[[ Material for the task open ]]

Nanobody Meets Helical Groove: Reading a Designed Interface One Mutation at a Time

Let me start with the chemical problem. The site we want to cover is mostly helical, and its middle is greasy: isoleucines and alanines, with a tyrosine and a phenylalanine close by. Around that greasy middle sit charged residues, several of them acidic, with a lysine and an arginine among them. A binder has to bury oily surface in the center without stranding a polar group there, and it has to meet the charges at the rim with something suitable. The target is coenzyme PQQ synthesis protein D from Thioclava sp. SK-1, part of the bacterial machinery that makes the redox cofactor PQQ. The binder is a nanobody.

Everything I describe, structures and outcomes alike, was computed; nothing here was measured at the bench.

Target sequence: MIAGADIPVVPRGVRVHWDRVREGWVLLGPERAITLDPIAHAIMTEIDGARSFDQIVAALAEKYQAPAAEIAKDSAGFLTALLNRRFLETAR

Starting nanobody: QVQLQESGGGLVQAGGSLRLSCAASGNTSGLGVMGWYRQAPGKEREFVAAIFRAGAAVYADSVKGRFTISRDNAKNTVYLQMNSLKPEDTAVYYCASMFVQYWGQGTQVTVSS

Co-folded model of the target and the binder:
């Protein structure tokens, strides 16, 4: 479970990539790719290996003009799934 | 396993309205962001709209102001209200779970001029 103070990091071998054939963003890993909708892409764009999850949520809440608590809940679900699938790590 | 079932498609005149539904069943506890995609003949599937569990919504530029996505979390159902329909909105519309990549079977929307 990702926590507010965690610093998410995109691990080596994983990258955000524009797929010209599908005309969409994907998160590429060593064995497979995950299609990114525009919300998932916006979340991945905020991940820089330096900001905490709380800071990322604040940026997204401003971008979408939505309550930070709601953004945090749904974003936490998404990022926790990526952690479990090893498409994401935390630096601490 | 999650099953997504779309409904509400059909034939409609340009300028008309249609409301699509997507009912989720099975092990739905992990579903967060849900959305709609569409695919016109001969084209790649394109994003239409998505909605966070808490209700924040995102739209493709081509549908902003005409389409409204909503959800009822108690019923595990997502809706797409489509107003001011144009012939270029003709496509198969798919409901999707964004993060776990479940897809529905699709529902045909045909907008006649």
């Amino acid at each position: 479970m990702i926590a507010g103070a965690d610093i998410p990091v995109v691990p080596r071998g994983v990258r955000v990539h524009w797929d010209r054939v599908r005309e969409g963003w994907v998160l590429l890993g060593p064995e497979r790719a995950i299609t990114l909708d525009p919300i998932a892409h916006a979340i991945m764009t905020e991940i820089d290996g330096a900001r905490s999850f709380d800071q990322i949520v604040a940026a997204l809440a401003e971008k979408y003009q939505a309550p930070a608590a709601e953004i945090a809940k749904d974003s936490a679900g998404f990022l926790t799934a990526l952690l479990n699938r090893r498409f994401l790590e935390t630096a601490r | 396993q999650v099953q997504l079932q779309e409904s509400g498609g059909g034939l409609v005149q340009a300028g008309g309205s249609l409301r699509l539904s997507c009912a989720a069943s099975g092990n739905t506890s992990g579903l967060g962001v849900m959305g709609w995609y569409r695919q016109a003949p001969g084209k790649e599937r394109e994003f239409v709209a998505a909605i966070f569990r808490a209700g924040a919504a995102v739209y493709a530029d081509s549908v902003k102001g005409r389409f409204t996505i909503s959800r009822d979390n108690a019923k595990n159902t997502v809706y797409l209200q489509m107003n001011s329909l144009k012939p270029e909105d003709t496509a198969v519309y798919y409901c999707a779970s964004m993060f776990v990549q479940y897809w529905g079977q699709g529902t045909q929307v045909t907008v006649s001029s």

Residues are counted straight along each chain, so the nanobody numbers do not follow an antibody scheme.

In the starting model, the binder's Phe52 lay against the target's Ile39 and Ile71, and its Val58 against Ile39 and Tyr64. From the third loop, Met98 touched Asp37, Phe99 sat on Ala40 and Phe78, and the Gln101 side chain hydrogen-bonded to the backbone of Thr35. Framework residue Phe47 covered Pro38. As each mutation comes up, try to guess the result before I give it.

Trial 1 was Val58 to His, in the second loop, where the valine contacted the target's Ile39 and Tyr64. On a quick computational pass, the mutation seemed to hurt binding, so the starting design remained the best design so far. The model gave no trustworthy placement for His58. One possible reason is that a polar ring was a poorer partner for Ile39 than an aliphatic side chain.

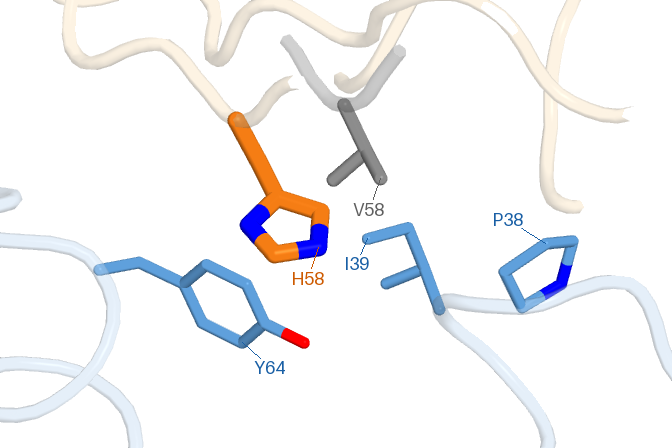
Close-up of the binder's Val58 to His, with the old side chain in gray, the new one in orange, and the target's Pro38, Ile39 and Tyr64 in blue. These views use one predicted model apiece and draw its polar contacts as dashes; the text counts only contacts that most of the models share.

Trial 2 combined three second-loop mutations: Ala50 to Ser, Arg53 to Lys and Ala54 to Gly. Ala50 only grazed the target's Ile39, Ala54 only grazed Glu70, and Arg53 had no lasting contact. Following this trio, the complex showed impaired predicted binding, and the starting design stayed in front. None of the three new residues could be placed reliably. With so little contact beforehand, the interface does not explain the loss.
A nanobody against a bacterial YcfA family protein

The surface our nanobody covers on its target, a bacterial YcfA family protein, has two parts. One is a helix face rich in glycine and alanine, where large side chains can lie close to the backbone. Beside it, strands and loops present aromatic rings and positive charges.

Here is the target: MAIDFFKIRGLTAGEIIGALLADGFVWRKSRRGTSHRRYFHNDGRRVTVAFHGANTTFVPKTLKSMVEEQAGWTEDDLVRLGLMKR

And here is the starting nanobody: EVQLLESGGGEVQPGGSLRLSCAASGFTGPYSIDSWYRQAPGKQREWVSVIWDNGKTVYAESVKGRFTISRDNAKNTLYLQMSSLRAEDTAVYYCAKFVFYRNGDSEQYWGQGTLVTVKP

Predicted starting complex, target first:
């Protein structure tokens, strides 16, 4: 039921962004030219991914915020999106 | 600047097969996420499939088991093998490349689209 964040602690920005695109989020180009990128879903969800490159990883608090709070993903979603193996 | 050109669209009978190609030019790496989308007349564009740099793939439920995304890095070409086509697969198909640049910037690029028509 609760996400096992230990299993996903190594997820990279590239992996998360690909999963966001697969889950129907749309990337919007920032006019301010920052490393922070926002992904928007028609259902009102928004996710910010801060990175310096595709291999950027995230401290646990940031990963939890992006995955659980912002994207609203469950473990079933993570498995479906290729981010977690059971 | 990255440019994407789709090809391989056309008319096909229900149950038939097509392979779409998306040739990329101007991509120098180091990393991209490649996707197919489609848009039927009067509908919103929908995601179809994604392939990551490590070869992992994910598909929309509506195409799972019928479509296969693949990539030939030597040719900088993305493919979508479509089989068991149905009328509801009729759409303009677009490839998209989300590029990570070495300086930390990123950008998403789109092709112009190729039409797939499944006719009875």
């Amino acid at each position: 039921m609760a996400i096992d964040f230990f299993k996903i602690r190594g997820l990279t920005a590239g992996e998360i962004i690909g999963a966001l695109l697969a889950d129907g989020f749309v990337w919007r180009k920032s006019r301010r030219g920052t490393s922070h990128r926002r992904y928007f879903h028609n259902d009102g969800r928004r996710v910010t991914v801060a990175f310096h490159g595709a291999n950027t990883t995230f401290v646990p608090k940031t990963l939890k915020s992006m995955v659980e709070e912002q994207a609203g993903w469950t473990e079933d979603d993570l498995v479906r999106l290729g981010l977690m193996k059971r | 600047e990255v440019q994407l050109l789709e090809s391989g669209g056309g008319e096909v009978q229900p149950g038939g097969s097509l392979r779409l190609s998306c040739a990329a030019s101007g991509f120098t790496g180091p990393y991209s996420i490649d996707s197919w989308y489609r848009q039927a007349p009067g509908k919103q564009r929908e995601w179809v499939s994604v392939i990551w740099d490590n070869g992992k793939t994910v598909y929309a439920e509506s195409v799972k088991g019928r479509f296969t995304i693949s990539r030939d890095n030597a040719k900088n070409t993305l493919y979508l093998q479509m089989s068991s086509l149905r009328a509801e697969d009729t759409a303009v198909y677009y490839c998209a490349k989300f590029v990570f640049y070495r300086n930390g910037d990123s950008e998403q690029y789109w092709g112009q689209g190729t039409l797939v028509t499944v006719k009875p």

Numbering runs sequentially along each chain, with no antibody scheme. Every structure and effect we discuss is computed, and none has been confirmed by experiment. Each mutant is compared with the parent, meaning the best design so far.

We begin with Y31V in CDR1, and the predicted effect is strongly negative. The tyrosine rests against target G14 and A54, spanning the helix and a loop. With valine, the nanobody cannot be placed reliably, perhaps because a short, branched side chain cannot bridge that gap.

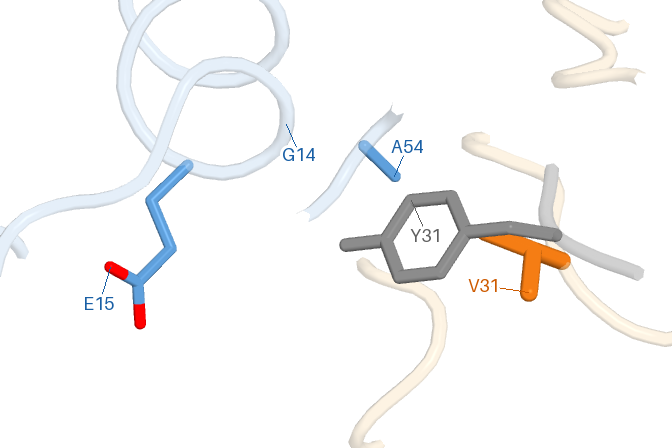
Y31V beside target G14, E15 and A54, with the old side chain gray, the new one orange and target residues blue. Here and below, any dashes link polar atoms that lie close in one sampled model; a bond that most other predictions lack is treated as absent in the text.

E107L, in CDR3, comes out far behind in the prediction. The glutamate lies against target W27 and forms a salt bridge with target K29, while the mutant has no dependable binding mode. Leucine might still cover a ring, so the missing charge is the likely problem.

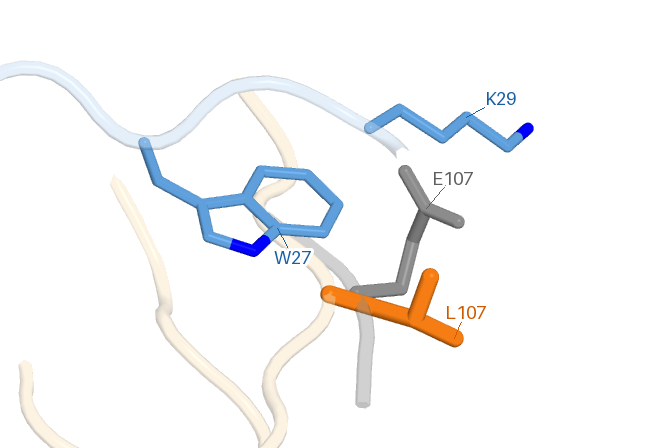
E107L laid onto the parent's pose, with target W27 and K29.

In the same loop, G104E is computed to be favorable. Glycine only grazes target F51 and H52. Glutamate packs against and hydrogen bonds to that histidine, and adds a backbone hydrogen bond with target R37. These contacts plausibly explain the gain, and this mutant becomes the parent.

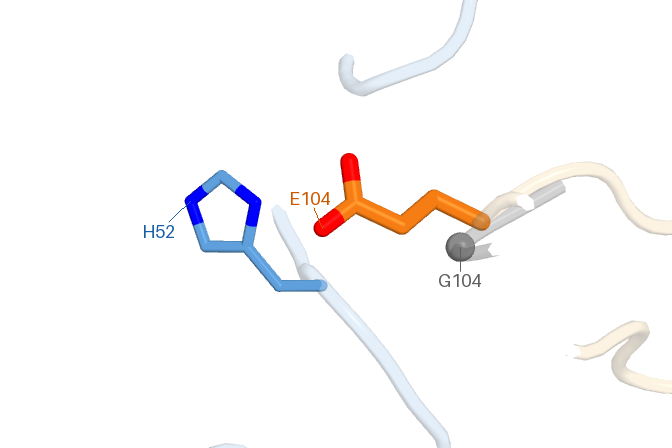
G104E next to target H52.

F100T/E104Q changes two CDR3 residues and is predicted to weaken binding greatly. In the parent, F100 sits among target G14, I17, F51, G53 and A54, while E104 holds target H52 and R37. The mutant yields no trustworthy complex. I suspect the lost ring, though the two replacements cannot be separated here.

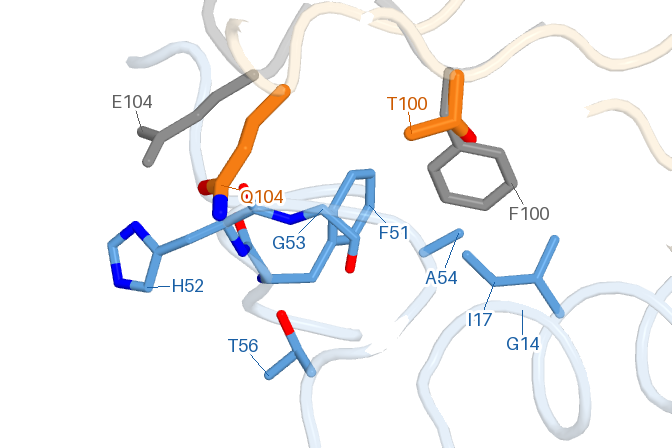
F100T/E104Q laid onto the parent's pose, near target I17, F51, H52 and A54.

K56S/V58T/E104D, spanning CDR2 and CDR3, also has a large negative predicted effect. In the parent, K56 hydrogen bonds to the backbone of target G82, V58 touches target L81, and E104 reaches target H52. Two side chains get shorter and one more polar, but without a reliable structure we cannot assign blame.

[[ Material for the task closed ]]

Work task: Scan the data above for the word "bacterial", then copy every line that holds it.

Written answer:
Let me start with the chemical problem. The site we want to cover is mostly helical, and its middle is greasy: isoleucines and alanines, with a tyrosine and a phenylalanine close by. Around that greasy middle sit charged residues, several of them acidic, with a lysine and an arginine among them. A binder has to bury oily surface in the center without stranding a polar group there, and it has to meet the charges at the rim with something suitable. The target is coenzyme PQQ synthesis protein D from Thioclava sp. SK-1, part of the bacterial machinery that makes the redox cofactor PQQ. The binder is a nanobody.
A nanobody against a bacterial YcfA family protein
The surface our nanobody covers on its target, a bacterial YcfA family protein, has two parts. One is a helix face rich in glycine and alanine, where large side chains can lie close to the backbone. Beside it, strands and loops present aromatic rings and positive charges.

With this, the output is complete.